While he said he has met with Cuban President Raúl Castro in the past, Rangel said it wasn’t on his schedule to meet with him this trip. However, the lawmaker did say he had met with others in the Castro administration.
Rangel acknowledged opposition to Obama’s announcement, including strong criticism from Sen. Marco Rubio (R-Fla.), the son of Cuban immigrants, who said Obama “conceded everything” to Castro.
“In any event, we’re moving forward, it’s all good, it’s all positive, and the people will be speaking from the streets of Havana, New York, in California, in Miami, and I think that that’s the best cure for the relationship that’s been so poor for the last half a century,” Rangel said.

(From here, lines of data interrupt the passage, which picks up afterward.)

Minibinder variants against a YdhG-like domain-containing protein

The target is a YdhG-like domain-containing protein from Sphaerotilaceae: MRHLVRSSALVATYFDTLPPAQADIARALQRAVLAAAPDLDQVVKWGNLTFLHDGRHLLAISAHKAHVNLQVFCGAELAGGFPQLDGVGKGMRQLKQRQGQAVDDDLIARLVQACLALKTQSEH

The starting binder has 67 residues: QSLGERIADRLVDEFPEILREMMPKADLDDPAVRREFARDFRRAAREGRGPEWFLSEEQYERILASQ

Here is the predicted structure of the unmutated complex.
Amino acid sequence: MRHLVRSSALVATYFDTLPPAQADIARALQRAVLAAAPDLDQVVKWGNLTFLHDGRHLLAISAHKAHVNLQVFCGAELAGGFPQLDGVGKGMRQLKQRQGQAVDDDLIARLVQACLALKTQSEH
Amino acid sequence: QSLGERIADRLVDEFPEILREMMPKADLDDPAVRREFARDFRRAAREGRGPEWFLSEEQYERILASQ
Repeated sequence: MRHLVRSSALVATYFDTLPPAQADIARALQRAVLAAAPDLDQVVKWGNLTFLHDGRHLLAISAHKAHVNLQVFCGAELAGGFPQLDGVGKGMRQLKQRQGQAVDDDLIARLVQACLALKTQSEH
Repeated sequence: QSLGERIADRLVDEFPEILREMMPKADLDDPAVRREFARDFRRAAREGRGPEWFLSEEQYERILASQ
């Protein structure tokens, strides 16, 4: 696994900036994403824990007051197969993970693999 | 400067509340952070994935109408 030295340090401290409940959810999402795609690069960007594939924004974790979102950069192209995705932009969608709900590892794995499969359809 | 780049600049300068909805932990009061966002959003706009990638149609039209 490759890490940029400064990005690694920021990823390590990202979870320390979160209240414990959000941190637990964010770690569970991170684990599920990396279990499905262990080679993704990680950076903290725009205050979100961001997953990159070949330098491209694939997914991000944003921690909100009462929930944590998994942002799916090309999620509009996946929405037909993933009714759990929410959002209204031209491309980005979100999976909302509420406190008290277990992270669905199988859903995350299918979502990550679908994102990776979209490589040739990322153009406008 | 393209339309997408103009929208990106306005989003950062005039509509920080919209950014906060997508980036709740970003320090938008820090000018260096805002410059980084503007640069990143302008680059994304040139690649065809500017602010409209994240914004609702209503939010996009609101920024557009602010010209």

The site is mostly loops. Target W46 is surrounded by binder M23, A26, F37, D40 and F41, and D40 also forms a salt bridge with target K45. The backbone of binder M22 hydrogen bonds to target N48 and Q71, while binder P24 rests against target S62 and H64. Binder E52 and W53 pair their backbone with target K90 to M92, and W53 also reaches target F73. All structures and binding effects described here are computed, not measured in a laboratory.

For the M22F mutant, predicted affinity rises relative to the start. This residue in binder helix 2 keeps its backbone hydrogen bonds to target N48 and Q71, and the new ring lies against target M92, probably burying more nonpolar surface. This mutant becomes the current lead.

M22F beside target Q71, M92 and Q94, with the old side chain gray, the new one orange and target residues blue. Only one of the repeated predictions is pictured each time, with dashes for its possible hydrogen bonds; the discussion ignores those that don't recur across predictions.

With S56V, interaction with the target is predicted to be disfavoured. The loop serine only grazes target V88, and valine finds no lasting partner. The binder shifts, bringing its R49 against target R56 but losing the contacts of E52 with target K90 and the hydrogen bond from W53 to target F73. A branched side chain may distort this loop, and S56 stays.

News of changes to U.S.-Cuba policy has been met with mixed reactions, such as in Miami’s Little Havana, where hardliners protested the Obama’s action as a concession to the Castro regime while finding some solace in the release of captured USAID worker Alan Gross as well as a top U.S. intelligence agent.
Senate Foreign Relations Committee Chairman Robert Menendez (D-N.J.) criticized Obama for trading Gross for three “convicted criminals,” saying the president “vindicated the brutal behavior of the Cuban government” in a move that “sets an extremely dangerous precedent.”
Asked whether the prisoner swap would encourage other nations or groups to capture Americans, Rangel said in an interview on MSNBC’s “Ronan Farrow Daily” it would generally unite the western hemisphere against terrorist groups like the Islamic State in Iraq and Syria.
“I mean, do we really think the Cuban people are part of the terrorism that’s taking place in the Middle East? I think not. I think America thinks that. I think the president thinks not,” Rangel said.
“We collectively have to decide how we are going to battle terrorism and there’s no way in the world that you’re going to say that Cuba is a terrorist government.”